Moby Pixel Mighty brings free synth, sampler, and effects to Apple devices
Moby Pixel’s free Mighty put a subtractive synth, sampler, effects and MIDI tools into one AUv3 package for iPhone, iPad and Mac. SoundFonts and sample mapping made it a real sketchpad.

Moby Pixel’s Mighty landed as a rare free AUv3 that bundled a subtractive synth, sampler, effects processor, and MIDI toolset into one package for iPhone, iPad, and Mac. For players who like the old workflow of building a patch, layering samples, and shaping the result with effects, that is the useful part: it offered a low-friction way to sketch vintage-style ideas without buying into another hardware clone or a paid mobile app.
The core synth used the AudioKit engine and leaned into familiar subtractive territory. It gave users three independent multi-wave oscillators, each with volume, semitone, detune, and pan controls, plus a low-pass filter with cutoff and resonance, two ADSR envelopes, and an LFO that could be routed to pitch, cutoff, or volume. The built-in effects section added nine algorithms, including reverb, delay, chorus, motion-style modulation, and unison up to eight voices, so the app could move from raw oscillator tones to thicker, more finished textures quickly.

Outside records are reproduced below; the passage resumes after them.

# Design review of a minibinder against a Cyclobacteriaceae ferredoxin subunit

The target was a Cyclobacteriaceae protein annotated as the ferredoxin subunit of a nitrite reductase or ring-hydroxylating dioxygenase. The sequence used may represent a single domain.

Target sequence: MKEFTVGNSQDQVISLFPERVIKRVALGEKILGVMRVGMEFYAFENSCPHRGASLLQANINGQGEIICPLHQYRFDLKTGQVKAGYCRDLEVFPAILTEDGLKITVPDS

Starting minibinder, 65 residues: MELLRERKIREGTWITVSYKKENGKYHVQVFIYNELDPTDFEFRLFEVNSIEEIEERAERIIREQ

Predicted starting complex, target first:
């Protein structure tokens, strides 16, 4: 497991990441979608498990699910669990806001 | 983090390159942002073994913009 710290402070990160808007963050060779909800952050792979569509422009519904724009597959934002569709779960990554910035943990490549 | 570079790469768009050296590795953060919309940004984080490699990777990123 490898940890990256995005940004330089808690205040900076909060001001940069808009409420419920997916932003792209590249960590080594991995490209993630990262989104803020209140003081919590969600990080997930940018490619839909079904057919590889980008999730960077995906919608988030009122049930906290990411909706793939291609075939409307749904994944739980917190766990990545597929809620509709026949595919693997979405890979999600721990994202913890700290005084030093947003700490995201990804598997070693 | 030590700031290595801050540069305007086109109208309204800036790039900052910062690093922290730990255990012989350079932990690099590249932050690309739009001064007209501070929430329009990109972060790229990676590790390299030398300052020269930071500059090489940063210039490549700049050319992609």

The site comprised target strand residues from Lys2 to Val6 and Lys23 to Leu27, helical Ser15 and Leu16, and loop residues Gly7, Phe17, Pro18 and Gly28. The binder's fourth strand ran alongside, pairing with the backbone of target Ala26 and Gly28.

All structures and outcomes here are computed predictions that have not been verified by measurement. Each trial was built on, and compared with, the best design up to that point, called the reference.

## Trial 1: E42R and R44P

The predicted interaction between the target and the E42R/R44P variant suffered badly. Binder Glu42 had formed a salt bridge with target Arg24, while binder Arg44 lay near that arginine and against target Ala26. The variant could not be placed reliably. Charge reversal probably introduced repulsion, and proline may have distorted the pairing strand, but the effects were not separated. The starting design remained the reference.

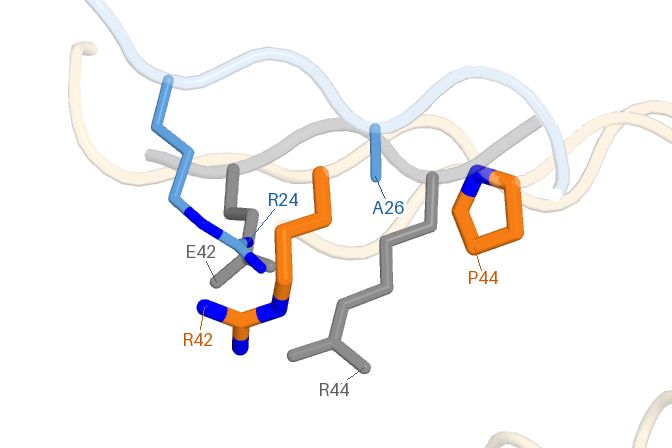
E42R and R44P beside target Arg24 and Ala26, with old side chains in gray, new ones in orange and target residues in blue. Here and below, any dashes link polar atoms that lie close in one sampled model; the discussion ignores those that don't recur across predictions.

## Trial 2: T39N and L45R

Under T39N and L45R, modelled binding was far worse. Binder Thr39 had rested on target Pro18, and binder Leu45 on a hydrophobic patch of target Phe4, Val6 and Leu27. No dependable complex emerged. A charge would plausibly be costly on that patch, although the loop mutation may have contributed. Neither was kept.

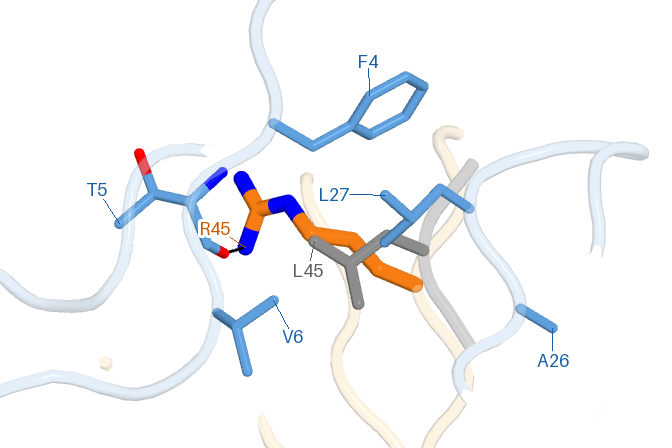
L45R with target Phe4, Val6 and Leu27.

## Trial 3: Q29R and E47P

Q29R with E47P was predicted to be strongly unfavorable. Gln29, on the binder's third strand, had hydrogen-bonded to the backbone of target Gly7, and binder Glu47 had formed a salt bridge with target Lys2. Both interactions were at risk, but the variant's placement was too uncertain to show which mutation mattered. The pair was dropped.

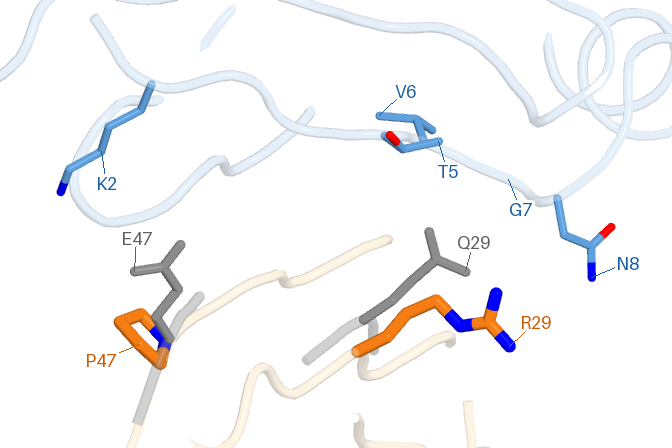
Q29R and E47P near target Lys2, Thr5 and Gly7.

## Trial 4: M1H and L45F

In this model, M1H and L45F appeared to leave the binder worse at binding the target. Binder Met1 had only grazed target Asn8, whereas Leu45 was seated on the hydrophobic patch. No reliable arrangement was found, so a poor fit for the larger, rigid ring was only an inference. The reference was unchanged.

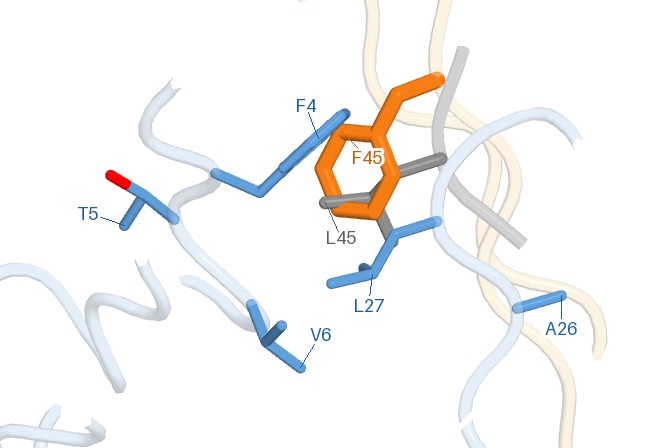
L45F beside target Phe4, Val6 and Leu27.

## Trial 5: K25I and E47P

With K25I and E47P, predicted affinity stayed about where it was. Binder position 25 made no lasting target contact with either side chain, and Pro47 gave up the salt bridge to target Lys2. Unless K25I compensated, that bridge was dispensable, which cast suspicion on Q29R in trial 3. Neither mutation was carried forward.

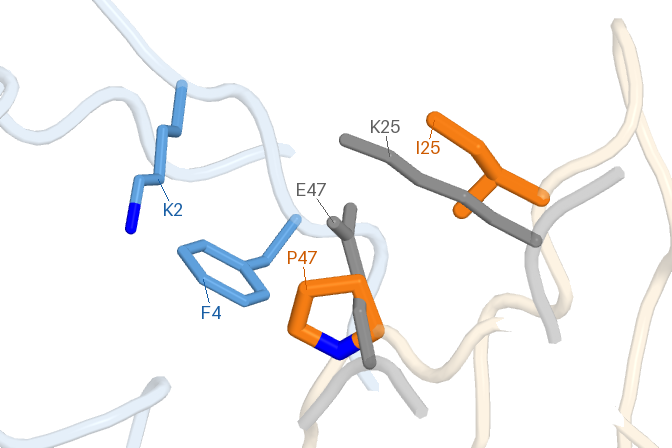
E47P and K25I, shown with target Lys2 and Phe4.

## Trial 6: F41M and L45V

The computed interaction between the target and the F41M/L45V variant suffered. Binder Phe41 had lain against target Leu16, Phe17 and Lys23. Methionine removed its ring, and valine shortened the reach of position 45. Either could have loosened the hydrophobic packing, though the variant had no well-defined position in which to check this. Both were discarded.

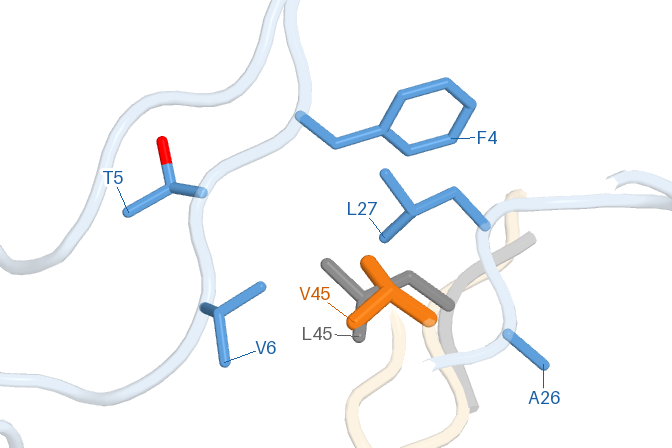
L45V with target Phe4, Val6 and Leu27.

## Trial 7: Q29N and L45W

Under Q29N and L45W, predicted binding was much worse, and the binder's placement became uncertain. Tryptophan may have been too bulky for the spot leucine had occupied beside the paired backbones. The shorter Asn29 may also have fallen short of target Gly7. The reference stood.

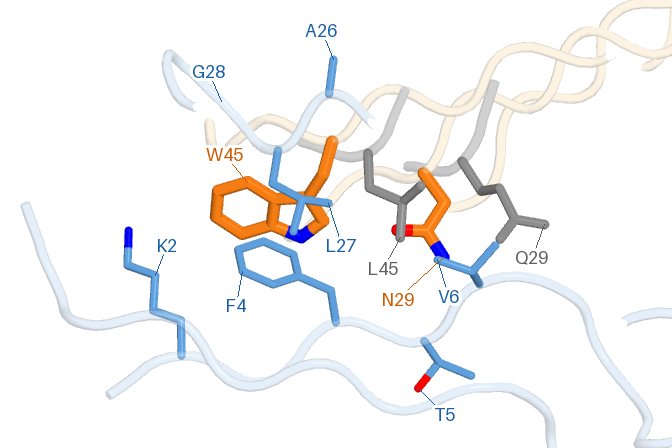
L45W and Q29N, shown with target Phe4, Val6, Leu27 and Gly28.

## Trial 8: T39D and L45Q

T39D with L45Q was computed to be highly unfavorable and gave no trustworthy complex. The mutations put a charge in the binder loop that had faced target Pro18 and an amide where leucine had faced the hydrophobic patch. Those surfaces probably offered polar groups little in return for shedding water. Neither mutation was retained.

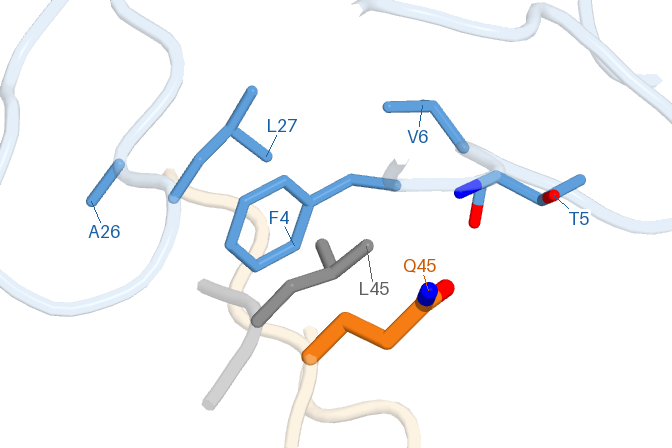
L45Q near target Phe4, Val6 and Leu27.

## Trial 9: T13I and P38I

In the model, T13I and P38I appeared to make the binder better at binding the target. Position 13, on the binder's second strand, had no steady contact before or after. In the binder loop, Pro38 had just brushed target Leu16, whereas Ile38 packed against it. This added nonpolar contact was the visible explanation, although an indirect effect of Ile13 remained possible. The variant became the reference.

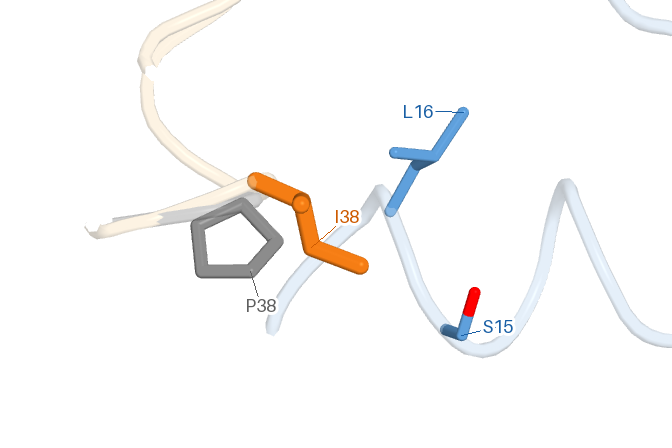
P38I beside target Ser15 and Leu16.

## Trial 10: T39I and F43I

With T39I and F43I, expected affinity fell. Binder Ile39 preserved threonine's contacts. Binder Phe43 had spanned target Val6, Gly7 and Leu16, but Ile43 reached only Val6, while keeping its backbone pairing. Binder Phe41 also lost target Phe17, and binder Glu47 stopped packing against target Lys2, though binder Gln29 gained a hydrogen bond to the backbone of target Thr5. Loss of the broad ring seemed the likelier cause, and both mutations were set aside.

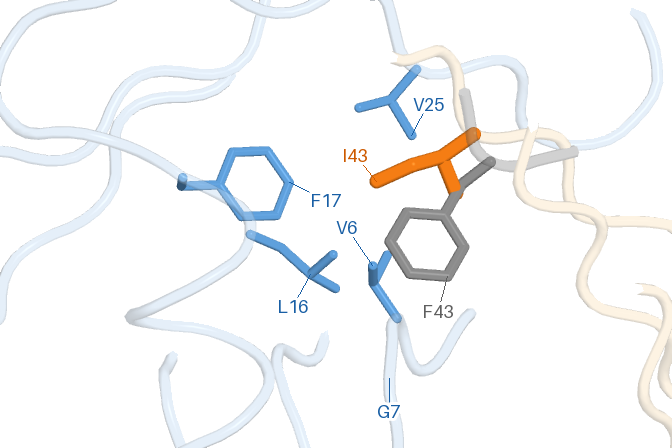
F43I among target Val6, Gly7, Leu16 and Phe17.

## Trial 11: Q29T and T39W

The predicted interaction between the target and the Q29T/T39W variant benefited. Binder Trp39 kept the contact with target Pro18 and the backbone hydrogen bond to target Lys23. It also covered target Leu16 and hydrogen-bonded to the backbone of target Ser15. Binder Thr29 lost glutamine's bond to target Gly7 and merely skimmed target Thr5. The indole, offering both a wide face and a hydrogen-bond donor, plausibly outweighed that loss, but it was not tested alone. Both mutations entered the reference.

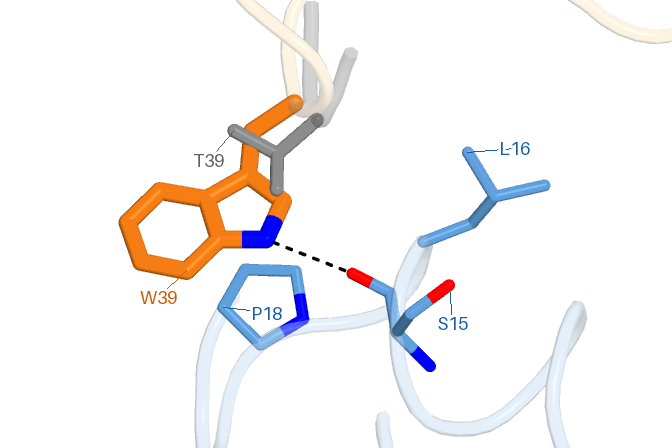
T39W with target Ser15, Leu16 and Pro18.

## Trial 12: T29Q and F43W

What made Mighty more than a preset player was the sampler. It sat separately from the synth engine, and users could record audio directly in the app or import files, then map them across keys, set loop points, adjust root notes and note ranges, and save instruments and banks for reuse. The app also supported SoundFonts in SF2 and SFZ formats, which makes it especially practical for anyone revisiting classic sample libraries or trying to rebuild that old rack-and-sampler habit inside a modern host.
Moby Pixel said Mighty shipped as four AUv3 plugins in one app: Mighty Synth, Mighty Sampler, Mighty Effects, and Mighty MIDI. Each could be loaded individually in an AUv3 host or DAW, turning the release into a compact modular setup instead of a single self-contained keyboard app. That design fits Moby Pixel’s larger profile as a studio run by Nick Culbertson in Dallas, Texas, where the company says it makes open-source tools and contributes regularly to AudioKit. AudioKit coverage has identified Culbertson as an AudioKit team member, and Mighty followed earlier releases such as Overdrive Synth, another free AUv3 and multi-sampler app with in-app purchases.
The appeal is straightforward. Mighty was free, the App Store listed it at 163.9 MB, and it already had a 5.0 average from 21 ratings. Optional sound packs gave Culbertson a way to support development without locking the core app behind a paywall, which is exactly why this release felt like a sensible entry point for Apple users who want vintage textures, sampler chops, and a working sketchpad in one place.